ALESSANDRO RUFO Ha rifiutato offerte su offerte. Voleva l’Isola a tutti i costi. L’accordo è arrivato subito. Senza troppi giri di parole. “Giocare per la mia città? Non ha prezzo. Non c’ho pensato un attimo. Sono nato a Fiumicino e difendere l’onore sportivo del paese dove sono nato per me è sempre motivo di orgoglio. La Futsal Isola è una società seria, ambiziosa. Non potevo rifiutare. Era il mio sogno tornare”. Non c’ha pensato due volte. Ha colto l’occasione al volo. Ora dovrà farsi perdonare. Due anni fa purgò gli Oranje nelle semifinali di Coppa Lazio. Oggi è tornato per vincere: “Quando indosso una maglia do sempre il massimo. Ma sapere di giocare per la squadra della mia città mi dà qualcosa in più.
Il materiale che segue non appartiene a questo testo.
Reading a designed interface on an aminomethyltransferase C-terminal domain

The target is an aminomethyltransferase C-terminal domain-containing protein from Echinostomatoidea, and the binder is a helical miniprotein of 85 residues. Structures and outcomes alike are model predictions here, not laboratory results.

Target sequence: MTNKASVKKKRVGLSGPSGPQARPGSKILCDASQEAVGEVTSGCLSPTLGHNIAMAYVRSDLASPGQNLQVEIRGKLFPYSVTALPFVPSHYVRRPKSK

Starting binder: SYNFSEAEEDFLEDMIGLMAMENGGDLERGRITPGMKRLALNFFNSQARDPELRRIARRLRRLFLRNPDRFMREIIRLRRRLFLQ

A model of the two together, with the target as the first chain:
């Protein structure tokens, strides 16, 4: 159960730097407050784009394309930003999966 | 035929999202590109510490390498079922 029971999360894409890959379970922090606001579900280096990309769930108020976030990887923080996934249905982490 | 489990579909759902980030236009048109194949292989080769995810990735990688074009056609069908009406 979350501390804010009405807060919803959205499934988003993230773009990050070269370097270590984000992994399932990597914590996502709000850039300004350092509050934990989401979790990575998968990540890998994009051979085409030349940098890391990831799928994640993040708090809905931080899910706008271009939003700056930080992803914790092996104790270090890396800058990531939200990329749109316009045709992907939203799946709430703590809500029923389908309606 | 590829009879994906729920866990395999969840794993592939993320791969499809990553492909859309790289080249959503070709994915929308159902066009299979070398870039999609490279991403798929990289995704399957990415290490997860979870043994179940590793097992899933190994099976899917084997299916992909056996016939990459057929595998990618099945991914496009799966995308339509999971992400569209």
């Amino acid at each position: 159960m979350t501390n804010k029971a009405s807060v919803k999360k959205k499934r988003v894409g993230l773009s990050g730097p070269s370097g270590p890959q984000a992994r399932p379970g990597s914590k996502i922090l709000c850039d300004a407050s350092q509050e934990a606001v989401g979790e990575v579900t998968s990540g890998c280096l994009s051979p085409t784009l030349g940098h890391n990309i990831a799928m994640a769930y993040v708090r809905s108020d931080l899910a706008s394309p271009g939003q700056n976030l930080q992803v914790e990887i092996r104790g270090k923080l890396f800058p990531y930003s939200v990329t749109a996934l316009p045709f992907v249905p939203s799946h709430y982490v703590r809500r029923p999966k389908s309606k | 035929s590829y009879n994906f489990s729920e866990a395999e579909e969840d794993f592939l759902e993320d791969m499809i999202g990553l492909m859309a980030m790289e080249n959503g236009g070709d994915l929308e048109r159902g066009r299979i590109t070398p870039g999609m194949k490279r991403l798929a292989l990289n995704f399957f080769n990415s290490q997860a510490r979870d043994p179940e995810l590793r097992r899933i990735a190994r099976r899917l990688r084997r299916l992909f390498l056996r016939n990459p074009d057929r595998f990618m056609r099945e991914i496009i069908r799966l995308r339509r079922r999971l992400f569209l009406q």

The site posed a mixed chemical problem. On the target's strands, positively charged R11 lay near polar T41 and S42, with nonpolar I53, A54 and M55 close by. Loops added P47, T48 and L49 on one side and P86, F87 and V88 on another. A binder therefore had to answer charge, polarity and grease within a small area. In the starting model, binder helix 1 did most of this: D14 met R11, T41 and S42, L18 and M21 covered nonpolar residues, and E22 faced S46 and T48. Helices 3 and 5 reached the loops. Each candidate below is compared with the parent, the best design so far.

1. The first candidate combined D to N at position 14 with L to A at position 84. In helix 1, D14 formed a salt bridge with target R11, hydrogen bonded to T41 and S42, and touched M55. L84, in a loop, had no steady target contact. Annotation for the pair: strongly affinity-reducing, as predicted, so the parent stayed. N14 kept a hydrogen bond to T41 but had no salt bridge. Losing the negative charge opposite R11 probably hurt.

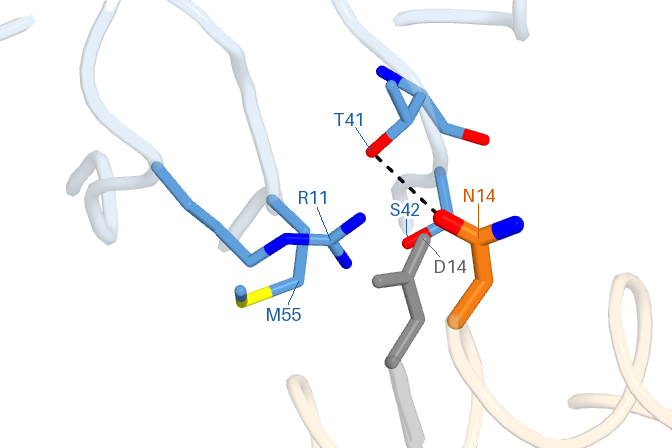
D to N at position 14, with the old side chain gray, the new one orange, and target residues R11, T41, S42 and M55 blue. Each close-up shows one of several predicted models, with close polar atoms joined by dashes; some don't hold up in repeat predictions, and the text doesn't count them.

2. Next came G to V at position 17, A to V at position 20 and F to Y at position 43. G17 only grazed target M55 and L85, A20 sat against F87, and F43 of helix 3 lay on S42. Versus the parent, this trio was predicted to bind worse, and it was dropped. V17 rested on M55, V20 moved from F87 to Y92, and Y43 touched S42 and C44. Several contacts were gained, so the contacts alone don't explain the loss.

Voglio vincere con l’Isola ed entrare nel cuore dei tifosi”. Per farlo servirà il gruppo. Rufo ha già tracciato la strada: “Noi giocatori dovremo creare un bell’ambiente, sereno, tranquillo. Fare gruppo. Senza non andremmo da nessuna parte”. Ma se dovesse puntare su un giocatore, allora lì non ci sarebbero dubbi, Luiz: “Lo conosco molto bene. È un giocatore da serie A. L’anno scorso per vari problemi non ha reso al cento per cento. Sono sicuro che quest’anno farà la differenza”.
MISTER SANNINO L’ha voluto lui. In cima alla lista che ha presentato alla società c’erano Rufo e Marchetti. Obiettivi centrati. “Rufo è un giocatore da serie A. Negli ultimi anni ha giocato in categorie a lui non consone. Gli ho voluto dare un’opportunità. Ci siamo sentiti, è rimasto stregato dal progetto e ha immediatamente detto di sì. L’ho visto motivato. Ha lo spirito giusto. E poi giocare per la città dove sei nato ha sempre un sapore diverso”. Sul campo non molla mai. Un leader vero. Sannino l’ha voluto anche per questo. “Volevo gente con gli attributi e Rufo è uno di quelli. Ha l’esperienza giusta per prendere per mano i tanti ragazzi dell’under 21 che si affacceranno quest’anno in pianta stabile squadra. È un vincente, il curriculum parla per lui”.